Попов услышал шаги и отпрянул от окна. Когда он опять приблизился, говорил Гумбольдт.
— Жить среди азиатов? Вы не сможете. Я тоже люблю Азию. Только ненадолго. После путешествий я возвращаюсь домой. Я согласен с англичанами: мой дом — моя крепость. Лишь за крепкими стенами можно мыслить. Здесь в степях я смотрю и запоминаю, но не делаю выводов. Для того чтобы делать вывод, надо уметь закрывать глаза. Вот так, — и Гумбольдт опустил веки, прикрыв ими, словно материей, выпуклые глазные яблоки.

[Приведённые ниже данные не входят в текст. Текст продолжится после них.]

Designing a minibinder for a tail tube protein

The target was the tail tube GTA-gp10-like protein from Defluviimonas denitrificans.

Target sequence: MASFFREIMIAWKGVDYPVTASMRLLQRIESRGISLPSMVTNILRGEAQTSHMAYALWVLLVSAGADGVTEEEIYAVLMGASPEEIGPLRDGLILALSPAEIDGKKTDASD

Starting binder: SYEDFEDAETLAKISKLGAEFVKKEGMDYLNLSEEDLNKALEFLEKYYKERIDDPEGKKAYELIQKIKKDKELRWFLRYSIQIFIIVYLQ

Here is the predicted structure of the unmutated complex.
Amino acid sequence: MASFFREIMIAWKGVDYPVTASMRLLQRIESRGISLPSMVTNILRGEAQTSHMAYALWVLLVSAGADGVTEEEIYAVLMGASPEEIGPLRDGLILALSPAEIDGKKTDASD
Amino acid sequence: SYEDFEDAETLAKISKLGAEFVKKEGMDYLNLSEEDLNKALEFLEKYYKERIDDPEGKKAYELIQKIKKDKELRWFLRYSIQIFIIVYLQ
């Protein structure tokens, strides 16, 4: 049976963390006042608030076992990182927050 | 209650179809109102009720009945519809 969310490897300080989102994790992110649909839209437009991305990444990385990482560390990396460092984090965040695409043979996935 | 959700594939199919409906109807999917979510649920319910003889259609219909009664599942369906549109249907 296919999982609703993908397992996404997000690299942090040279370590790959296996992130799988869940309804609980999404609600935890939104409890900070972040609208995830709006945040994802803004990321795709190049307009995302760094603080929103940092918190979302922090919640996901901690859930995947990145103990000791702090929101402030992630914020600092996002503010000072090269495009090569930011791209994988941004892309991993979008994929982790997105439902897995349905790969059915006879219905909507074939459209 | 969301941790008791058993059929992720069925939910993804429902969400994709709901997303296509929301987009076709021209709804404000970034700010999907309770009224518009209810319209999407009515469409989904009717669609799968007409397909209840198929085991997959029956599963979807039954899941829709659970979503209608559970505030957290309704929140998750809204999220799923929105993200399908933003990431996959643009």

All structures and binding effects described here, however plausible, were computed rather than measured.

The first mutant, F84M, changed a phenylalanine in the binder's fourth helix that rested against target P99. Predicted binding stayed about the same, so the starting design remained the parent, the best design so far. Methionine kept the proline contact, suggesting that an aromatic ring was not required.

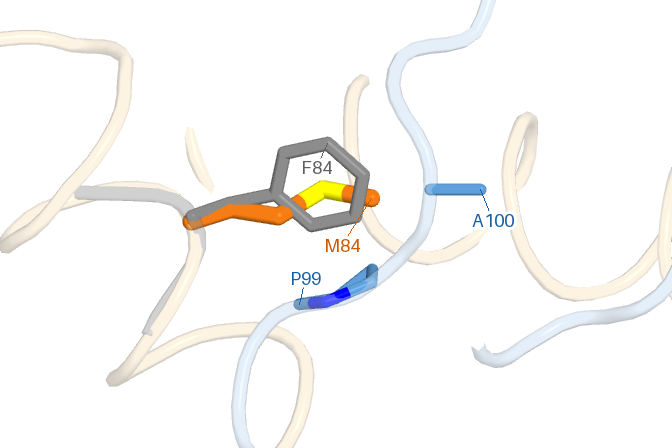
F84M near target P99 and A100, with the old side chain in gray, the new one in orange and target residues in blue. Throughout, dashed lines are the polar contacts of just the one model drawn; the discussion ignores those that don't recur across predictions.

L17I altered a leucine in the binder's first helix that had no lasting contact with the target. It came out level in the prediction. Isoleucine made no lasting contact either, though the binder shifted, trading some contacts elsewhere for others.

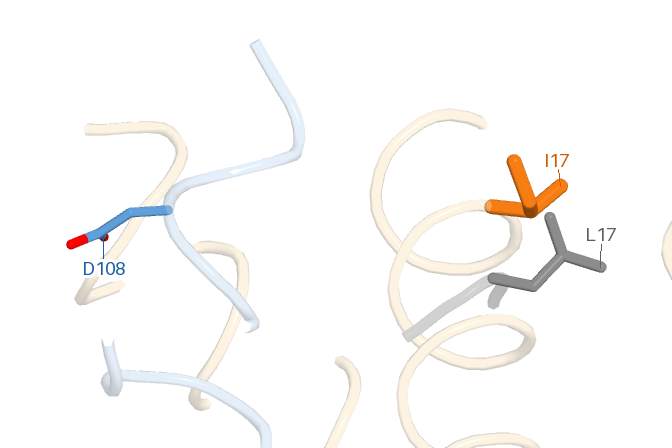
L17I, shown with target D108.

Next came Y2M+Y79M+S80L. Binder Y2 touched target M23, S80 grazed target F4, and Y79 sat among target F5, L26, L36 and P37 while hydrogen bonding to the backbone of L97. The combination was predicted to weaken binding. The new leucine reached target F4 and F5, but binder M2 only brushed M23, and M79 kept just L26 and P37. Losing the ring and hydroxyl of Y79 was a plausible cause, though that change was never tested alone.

— Сейчас вы, — продолжал он, — в экстазе. Вам радостна стихия просторов. Это от молодости. Но для того чтобы стихия стала по-настоящему широкой и всеобъемлющей — я говорю о стихии чувств, вы понимаете меня, — для этого она должна пройти процесс, подобный закалке клинка. Из огня — в воду. Из холода — в жару. Необходимо испытание веры. Вы талантливы, вы переживаете несправедливые горечи судьбы, и вы несете в сердце веру. Сама по себе вера прекрасна, пусть даже это будет вера в черта.
— Не хотите ли вы сказать, что всякая вера в конце концов обман? Самообман. Красивый, мужественный, но самообман?

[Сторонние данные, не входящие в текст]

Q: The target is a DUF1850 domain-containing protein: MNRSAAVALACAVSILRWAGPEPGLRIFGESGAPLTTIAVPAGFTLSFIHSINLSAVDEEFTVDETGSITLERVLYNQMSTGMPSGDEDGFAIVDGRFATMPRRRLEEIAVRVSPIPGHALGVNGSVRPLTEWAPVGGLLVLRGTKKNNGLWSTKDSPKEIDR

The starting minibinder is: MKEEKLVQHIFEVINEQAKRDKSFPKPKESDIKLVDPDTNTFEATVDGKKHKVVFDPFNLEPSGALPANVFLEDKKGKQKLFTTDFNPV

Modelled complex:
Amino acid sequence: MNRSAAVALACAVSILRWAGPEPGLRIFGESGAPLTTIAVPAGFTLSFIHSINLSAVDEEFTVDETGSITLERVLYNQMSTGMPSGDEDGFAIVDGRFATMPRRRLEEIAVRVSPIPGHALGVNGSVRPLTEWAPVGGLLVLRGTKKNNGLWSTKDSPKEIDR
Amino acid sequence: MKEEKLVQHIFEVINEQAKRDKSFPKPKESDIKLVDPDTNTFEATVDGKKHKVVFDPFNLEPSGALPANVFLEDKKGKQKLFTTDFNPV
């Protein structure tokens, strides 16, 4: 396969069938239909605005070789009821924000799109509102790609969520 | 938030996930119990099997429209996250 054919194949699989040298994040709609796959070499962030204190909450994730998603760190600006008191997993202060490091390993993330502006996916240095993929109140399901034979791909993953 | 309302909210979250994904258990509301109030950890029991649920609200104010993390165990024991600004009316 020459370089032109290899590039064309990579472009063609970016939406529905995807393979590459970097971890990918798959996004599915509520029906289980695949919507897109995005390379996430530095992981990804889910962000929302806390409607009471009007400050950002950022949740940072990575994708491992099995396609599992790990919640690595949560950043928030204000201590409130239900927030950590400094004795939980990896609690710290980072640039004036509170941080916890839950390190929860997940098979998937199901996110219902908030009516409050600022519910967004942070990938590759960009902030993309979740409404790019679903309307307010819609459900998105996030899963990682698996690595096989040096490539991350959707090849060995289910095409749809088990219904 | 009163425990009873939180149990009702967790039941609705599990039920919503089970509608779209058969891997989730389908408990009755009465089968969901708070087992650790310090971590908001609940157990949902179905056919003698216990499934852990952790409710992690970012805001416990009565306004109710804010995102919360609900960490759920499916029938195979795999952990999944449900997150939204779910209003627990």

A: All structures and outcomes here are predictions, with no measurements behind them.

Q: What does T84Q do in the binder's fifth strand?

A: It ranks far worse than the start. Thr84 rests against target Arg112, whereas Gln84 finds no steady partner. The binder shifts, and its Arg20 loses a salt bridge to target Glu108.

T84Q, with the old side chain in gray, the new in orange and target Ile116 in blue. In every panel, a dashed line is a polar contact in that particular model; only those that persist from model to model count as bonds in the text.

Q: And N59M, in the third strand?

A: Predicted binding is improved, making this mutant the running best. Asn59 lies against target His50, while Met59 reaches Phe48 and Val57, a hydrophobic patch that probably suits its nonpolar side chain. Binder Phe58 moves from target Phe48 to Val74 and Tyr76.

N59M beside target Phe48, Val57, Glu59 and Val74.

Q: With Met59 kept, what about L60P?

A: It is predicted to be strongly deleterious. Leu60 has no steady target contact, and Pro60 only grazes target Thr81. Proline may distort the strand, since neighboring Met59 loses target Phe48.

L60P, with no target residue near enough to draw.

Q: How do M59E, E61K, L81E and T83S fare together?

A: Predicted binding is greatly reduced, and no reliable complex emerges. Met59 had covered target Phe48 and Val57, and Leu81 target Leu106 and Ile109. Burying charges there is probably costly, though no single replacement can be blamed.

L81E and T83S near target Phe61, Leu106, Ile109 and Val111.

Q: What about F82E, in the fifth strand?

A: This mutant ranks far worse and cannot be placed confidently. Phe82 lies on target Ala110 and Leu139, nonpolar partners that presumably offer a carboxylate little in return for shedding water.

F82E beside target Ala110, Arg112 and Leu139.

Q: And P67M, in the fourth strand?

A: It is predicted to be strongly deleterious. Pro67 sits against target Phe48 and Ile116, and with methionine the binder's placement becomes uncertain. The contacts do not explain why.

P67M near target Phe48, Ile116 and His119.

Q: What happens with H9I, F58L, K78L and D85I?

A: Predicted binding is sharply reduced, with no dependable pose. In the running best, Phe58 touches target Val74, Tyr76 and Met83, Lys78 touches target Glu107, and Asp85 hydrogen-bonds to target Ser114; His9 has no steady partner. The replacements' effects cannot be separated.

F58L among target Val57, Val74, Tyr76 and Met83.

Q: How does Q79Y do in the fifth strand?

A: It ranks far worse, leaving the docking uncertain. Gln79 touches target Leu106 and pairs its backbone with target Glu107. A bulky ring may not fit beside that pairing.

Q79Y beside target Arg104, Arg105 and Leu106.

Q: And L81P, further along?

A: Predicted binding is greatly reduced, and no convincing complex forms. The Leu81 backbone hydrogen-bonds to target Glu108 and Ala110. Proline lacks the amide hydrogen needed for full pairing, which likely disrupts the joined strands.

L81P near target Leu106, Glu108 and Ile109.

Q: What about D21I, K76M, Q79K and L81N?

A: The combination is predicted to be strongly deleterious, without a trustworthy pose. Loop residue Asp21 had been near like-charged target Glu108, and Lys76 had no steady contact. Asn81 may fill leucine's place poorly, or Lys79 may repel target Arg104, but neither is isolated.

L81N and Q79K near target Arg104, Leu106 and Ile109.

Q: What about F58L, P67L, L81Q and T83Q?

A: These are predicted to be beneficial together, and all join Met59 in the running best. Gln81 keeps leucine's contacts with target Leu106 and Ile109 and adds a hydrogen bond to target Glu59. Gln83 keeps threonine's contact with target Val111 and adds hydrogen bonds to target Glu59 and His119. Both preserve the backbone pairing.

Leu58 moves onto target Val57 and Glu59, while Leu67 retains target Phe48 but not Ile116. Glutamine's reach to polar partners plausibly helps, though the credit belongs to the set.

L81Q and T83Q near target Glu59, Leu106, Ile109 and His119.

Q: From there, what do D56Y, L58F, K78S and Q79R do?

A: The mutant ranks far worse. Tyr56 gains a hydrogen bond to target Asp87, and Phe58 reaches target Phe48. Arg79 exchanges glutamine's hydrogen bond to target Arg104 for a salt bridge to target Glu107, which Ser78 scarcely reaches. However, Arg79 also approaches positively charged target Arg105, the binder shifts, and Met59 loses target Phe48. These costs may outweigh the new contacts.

— Нет. Я никогда не скажу так. Человек, переставший верить, становится бесплодным. Но мне кажется, Виткевич, что вы сами создали образы тех людей, к которым собираетесь бежать.
Иван молчал. Его подмывало сказать, что он не создавал своим воображением людей, к которым собирался уходить, что он уже однажды жил среди них. Но сдержал себя.
— Вы верите в тех, к кому уходите? Вы верите в азиатов? — настойчиво и, как показалось Ивану, строго допытывался Гумбольдт.
— Да. Верю.
— Тогда вы счастливы. Тогда вы, конечно, вправе делать то, что задумали. Есть такой поэт Генрих Гайне. Я не отношу себя к особым поклонникам его таланта, хотя обожаю как человека. Он мне сказал как-то изумительные слова. Эти слова должны быть занесены на скрижали. Послушайте их.
Гумбольдт встал, поднялся на цыпочки, взмахнул руками и смешно, с завыванием продекламировал:
— Стучи в барабан и не бойся!
Откашлялся, спрятал глаза под бровями, отвернулся, подошел к окну и распахнул створки.
Попов врос в стену, дыхание у него перехватило, на лбу выступил пот.
Гумбольдт потянулся до хруста в суставах и вдруг весело рассмеялся:
— Какую прелестную ночь мы с вами провели, Вяткевич! Я себя чувствую иным. Вы в меня просто вдохнули своей юности. Знаете, иногда надоедает быть фейерверком и эрудитом. И тогда — вроде сегодняшнего — пессимизм из-за угла.